I locali rimanevano aperti
fra il chiacchiericcio spiccio della gente,
di viaggi programmati si sperava
e di politica si litigava.
Adelaide si abbandonava dentro
il profumo di zenzero e cannella
dei dolci che Maria le preparava
e le serviva, di frequente, in torteria.
E meno male
che studiava in facoltà,
sebbene le crisi d’identità,
nella libreria di Rocco, per fortuna,
tante erano da leggere le novità.

E meno male, meno male, meno
male al cubo, che sempre aperta era la
Lumeria, il faro della notte dove
col cuore potevi fare a botte!
Adelaide sperava tanto un giorno,
con Guglielmo, di candido vestirsi
e quando lo diceva
Lucio la incoraggiava dicendo
che mai bisogna diventare tristi.

Per il genetliaco di Adelaide,
Guglielmo tornò in via Reggio 8,
quel numero sovente
lo giocava al Superenalotto
«porta fortuna»,
ripeteva animatamente.

Sul balcone di Adelaide era giunta
fra i tendoni tirati,
l’amorosa stagione.
Un timido raggio di sole
si insinuava delicato e leggero
dalla finestra come uno straniero
e baciava i fiori sbocciati, e sopra
quel penultimo piano
si intravedeva il Caffè Rossini,
un tempo gran ritrovo
della studentesca contestazione,
oggi, amico di sbronze, di Negroni
e di vini, dove per amore, sì
si diventava vati ghibellini.

«Ti ho citofonato, non hai sentito!»
Guglielmo d’amore
stordito, gridava in mezzo alla via.
«Finalmente sei arrivato.

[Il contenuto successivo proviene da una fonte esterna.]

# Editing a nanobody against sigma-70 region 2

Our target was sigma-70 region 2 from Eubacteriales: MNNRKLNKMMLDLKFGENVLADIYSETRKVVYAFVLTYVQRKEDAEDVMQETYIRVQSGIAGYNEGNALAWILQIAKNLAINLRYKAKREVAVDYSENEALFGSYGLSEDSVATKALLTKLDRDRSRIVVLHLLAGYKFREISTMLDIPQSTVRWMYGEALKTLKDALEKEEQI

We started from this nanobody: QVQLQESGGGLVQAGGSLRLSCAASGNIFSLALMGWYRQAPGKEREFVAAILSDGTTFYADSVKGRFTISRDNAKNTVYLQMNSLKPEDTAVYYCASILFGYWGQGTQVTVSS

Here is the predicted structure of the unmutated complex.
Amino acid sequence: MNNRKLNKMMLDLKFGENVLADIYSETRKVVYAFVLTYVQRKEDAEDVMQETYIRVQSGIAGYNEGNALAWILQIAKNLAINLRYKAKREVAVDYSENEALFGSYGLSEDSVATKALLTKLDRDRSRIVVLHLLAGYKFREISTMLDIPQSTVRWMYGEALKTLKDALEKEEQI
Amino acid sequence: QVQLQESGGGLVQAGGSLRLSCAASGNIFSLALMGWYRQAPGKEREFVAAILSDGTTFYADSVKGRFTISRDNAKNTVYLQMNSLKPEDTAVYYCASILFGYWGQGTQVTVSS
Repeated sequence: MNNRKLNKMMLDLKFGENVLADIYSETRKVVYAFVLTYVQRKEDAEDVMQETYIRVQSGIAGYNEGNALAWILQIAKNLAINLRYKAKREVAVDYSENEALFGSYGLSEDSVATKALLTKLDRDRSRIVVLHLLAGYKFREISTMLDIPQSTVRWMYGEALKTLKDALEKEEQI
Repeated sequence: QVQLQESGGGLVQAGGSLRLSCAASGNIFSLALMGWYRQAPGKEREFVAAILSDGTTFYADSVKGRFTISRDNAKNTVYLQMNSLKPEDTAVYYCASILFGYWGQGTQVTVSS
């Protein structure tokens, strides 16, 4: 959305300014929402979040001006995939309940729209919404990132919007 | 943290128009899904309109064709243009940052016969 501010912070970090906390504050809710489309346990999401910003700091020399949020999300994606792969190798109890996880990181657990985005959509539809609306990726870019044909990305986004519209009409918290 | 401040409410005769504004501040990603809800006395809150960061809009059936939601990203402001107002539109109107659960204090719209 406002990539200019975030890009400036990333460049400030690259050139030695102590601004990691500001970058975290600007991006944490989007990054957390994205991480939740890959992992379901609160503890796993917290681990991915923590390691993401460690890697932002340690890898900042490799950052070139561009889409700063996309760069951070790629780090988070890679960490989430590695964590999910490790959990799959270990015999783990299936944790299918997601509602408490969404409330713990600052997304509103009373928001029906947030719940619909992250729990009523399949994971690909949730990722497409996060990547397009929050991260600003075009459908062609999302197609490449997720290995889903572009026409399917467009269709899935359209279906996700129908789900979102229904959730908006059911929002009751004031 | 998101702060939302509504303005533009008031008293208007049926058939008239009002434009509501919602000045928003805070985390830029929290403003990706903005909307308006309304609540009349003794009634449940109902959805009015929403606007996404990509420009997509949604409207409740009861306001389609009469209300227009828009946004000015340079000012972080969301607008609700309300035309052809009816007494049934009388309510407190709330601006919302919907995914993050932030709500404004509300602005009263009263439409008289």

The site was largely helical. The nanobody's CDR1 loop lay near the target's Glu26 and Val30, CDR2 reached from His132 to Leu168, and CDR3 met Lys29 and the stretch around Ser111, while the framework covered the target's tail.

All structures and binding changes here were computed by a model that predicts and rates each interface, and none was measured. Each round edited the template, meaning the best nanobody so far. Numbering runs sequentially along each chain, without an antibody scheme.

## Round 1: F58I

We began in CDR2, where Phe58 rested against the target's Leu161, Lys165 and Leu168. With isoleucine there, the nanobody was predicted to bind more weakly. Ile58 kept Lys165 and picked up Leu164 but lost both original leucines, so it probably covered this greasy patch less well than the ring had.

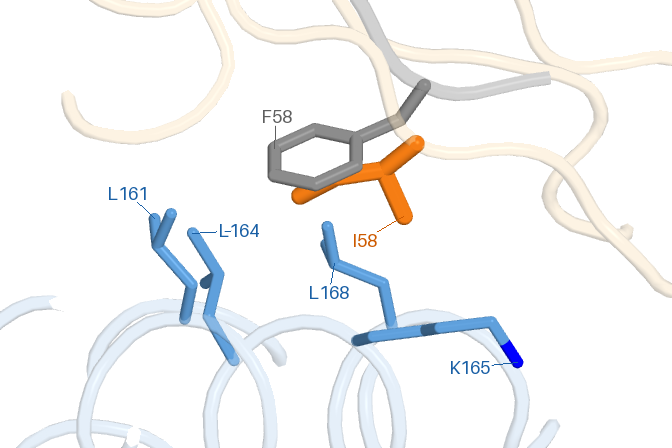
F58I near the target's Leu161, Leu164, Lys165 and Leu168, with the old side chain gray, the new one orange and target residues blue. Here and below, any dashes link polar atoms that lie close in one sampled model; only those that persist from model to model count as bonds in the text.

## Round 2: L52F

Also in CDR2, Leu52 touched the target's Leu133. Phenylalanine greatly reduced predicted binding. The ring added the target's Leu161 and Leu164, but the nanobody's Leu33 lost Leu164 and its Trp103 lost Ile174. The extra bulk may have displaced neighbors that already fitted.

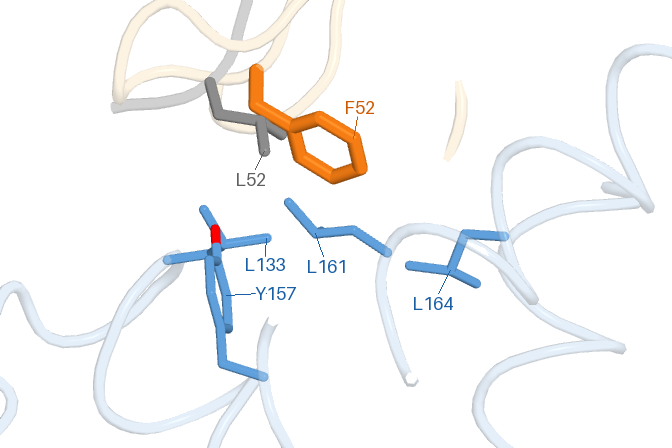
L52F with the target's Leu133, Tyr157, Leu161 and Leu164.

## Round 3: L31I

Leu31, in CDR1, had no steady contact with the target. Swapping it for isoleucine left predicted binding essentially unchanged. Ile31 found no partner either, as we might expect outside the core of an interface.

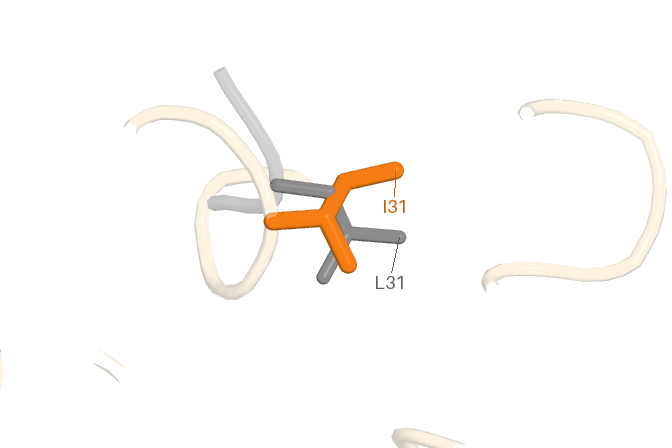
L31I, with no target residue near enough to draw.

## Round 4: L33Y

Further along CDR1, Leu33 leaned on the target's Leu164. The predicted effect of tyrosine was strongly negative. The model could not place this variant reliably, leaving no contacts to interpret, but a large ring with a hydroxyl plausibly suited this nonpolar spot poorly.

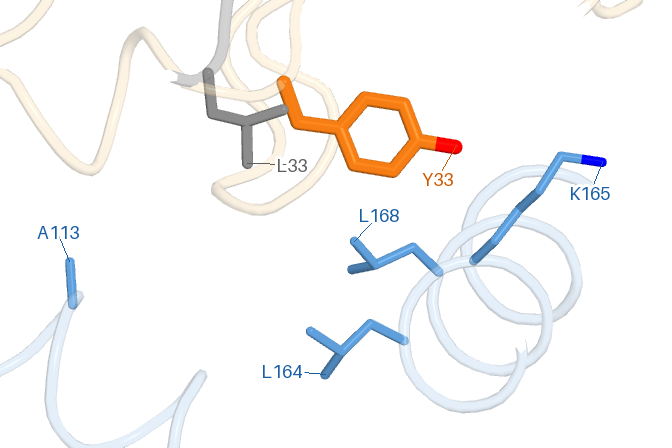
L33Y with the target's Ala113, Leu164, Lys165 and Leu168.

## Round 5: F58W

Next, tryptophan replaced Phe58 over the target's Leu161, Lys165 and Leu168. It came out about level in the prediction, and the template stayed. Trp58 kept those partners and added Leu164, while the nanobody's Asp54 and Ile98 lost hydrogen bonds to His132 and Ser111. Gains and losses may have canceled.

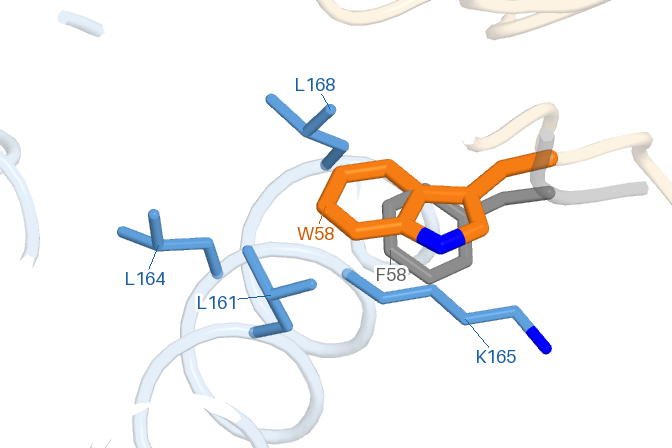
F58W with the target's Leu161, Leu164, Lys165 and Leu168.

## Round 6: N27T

Dai, sali»
sorrideva e piangeva
lei, quasi fosse un fiore di rugiada.
«No, scendi tu Adelaide,
dobbiamo festeggiare, vita mia.
Ti porto a mangiare in trattoria».
«Cosa, se non possiamo avere il mare?»
«Abbiamo il fiume Dora
che è anche meglio, dai
che almeno ci godiamo
il tramonto ancora per ‘na mêz’ôa ».

Ed è vicino al ponte della Dora
che sarebbe nata, quella sera,
una splendida Aurora.
Adelaide liberò
il cuore dalla galera fra i baci
e sospiri che la notte assapora.

Presto l’estate sarebbe giunta
e con essa, su un vecchio parco del re,
in coda non solo per bere un caffè:
gente che viene, gente che va da Nord
al Sud, in quello che nel quartiere
il picciotto della granita
e del gelato, è!

Giunse il gran giorno in cui
Adelaide quel candido vestito
lungo e prezioso, indossò.
« Sei la fine del mondo »
le disse Guglielmo, tutto d’un fiato
e verso la chiesa di lungo Siena
le cinse la nuda schiena. Quei due
si incamminarono
scrivendo all’unisono
la parola fine, in un amore profondo
che nessuno mai più divise.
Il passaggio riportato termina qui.